Thanks again for the feedback guys. I really do appreciate it.

Sebastian
@sebastian
07/25/13 04:37:19
754 posts

ah - well, if you've got the exact measurements, determining the volume is trivial. Your chocolate supplier isn't likely to have the densities for all their chocolates measured, and you can ask them to do it, which they will if they have time, or they'll make time if you're a large enough customer. If precision is important to you, remember that specifications have a range (ie fat is normally +/-1% on industrial chocolates) - so that range will result in a range of densities as well.

If you want to do the density yourself, you'll need a graduated cylinder and a scale - density is simply mass over volume - so fill your cylinder (on the scale) to 100ml of chocolate and read it's mass. D = m/v. The reading on the scale divided by 100 (the mls you used for the reading), and you've got a density calculation. Obviously if your scale is not calibrated, if you're not accurate in filling the cylinder, or if your chocolate temps are all over the place, it will impact your calculations.

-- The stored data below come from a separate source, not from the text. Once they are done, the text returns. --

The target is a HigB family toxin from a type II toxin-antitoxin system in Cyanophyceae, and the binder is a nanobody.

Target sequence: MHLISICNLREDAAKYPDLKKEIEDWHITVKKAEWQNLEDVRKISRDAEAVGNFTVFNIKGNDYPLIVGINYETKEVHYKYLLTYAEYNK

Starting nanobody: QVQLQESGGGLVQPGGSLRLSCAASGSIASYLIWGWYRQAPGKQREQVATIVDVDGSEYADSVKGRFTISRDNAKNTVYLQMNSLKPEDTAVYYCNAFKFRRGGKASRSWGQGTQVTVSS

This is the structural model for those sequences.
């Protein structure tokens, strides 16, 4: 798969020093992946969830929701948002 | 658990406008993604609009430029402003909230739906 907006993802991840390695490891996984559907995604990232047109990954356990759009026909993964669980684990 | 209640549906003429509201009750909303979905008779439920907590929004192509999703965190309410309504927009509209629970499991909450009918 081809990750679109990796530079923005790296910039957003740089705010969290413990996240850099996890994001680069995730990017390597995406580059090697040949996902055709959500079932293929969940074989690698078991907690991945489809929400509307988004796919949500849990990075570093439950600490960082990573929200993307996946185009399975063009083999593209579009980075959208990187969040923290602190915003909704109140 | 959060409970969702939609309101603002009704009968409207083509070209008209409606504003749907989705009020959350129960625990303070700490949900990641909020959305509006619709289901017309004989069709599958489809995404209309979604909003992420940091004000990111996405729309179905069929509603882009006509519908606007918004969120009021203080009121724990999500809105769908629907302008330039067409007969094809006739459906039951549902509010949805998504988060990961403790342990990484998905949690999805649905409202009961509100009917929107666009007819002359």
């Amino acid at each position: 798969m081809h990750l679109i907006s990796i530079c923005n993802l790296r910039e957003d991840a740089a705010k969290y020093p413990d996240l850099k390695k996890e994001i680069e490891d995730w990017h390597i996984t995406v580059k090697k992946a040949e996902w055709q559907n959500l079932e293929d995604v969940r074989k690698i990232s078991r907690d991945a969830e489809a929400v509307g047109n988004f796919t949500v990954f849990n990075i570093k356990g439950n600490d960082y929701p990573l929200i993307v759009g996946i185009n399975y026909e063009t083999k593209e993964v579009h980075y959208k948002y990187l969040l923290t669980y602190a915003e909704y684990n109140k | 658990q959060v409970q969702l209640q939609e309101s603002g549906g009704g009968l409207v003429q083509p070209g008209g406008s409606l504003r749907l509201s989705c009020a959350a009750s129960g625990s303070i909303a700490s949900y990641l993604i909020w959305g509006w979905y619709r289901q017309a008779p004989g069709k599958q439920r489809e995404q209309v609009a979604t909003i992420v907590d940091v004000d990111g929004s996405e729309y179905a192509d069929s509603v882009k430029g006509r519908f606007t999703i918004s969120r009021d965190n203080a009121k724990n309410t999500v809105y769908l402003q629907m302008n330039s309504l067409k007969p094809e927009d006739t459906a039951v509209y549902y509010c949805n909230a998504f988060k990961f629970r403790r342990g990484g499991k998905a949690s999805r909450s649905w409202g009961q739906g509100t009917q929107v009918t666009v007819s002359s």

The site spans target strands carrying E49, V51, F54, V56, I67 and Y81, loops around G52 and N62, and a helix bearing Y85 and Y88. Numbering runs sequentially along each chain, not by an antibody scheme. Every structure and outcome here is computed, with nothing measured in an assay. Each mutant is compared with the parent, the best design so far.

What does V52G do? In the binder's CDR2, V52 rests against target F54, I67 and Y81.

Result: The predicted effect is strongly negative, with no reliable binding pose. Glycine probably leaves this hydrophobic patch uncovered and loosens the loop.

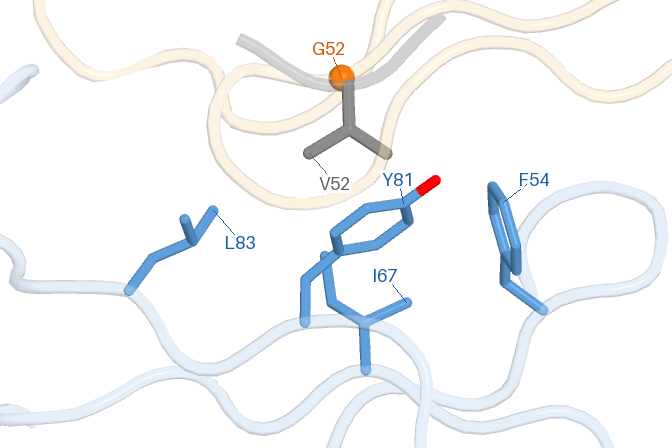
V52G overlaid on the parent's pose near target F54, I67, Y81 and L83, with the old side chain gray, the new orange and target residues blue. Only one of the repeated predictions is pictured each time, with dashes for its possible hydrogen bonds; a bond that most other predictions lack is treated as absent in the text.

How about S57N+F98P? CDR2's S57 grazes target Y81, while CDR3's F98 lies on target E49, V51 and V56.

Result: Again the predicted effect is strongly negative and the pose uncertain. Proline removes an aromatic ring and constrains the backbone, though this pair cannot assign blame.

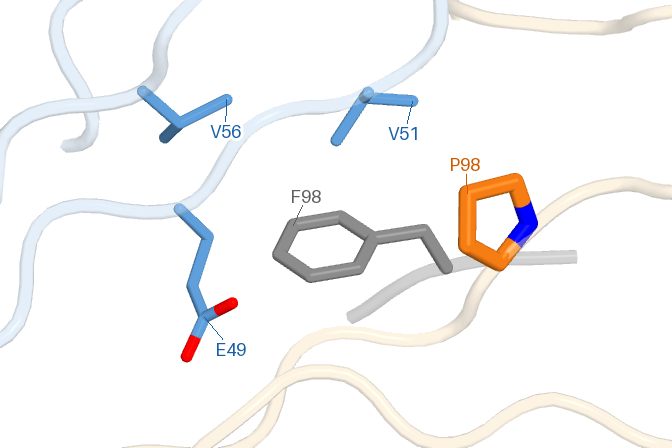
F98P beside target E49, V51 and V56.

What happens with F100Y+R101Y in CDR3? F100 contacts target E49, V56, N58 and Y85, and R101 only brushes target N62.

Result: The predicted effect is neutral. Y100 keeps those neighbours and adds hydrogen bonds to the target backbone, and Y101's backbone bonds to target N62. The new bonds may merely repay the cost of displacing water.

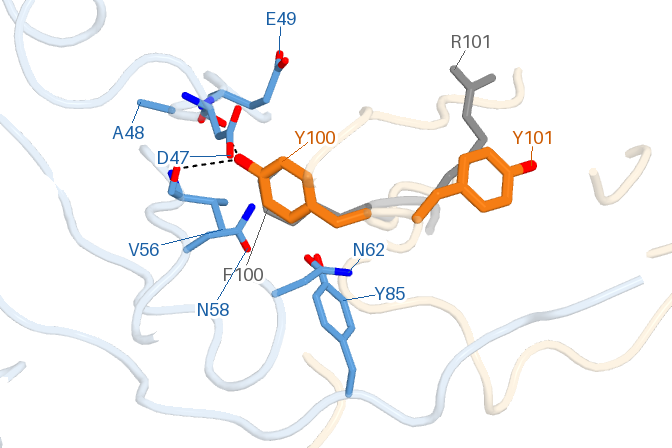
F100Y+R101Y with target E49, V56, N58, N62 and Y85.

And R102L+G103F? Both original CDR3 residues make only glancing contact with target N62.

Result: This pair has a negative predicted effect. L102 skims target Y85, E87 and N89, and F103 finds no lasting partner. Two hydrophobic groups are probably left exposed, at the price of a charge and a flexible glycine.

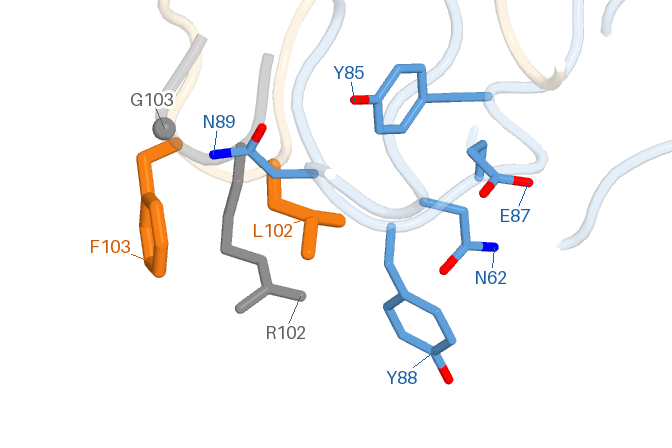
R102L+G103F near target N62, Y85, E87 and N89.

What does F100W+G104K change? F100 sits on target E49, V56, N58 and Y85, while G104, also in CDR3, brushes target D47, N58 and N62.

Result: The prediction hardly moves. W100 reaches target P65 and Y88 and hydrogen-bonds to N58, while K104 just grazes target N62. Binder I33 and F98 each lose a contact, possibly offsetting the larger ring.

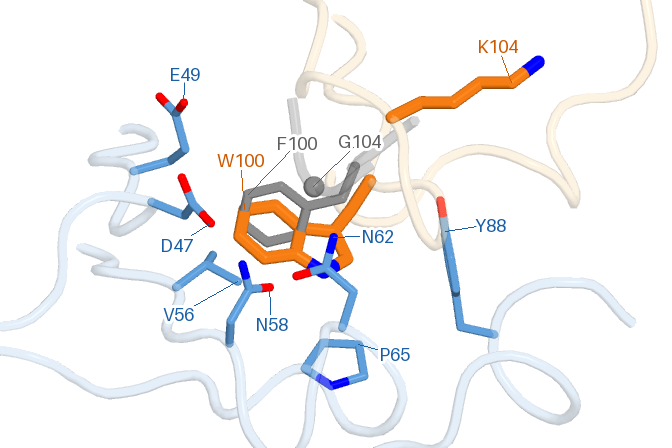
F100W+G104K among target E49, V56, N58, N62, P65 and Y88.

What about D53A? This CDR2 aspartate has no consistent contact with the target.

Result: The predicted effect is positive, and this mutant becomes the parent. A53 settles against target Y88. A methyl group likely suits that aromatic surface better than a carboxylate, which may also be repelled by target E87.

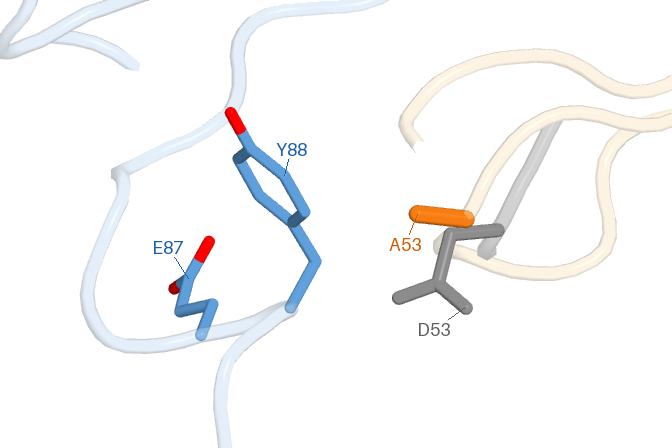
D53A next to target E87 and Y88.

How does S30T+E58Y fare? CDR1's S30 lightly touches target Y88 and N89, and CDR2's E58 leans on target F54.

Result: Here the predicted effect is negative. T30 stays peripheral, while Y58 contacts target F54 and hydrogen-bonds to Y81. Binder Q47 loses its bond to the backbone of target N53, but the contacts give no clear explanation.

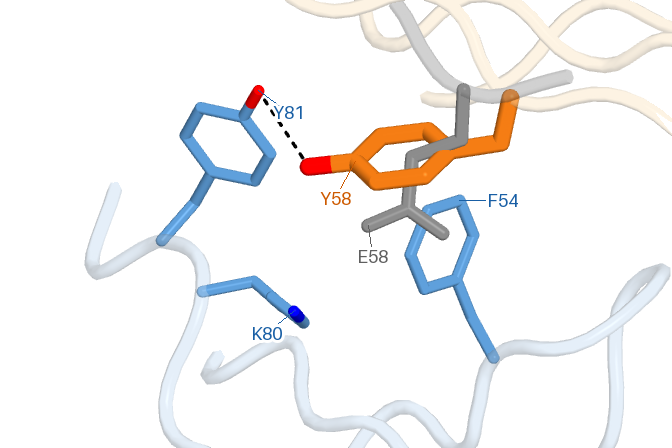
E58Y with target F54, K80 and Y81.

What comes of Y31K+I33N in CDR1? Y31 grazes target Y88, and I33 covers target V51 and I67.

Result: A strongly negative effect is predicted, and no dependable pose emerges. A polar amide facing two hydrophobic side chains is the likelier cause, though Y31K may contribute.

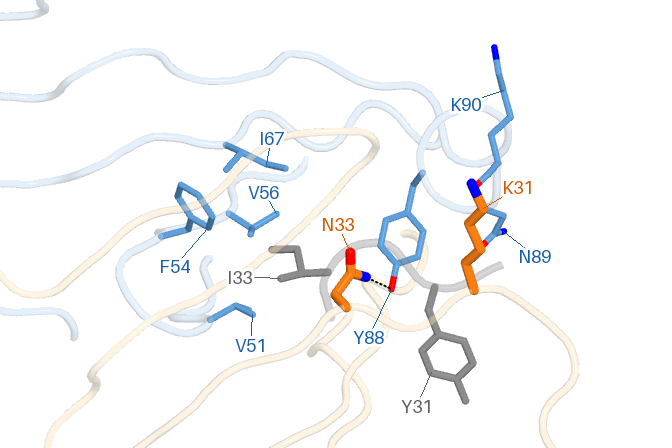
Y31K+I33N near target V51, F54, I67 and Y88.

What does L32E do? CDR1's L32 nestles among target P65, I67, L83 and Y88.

Once you've got your volume of your cavity - simply multiply that by your density, and you've got the grams/unit of measure. Be sure not to mix your units of measure between your cavity volume calculations and density calculations (ie don't use both inches and centimeters, for example - one or the other)

Brian Begun
@brian-begun
07/26/13 01:12:09
20 posts

Thanks Sebastian.

That helps a lot. If you are using ml for volume, then what is the scale for mass? Grams? Ounces?

Sebastian
@sebastian
07/26/13 04:23:02
754 posts

depends on your scale - most are adjustable to read whatever the local norm is. i find it easiest to work in grams.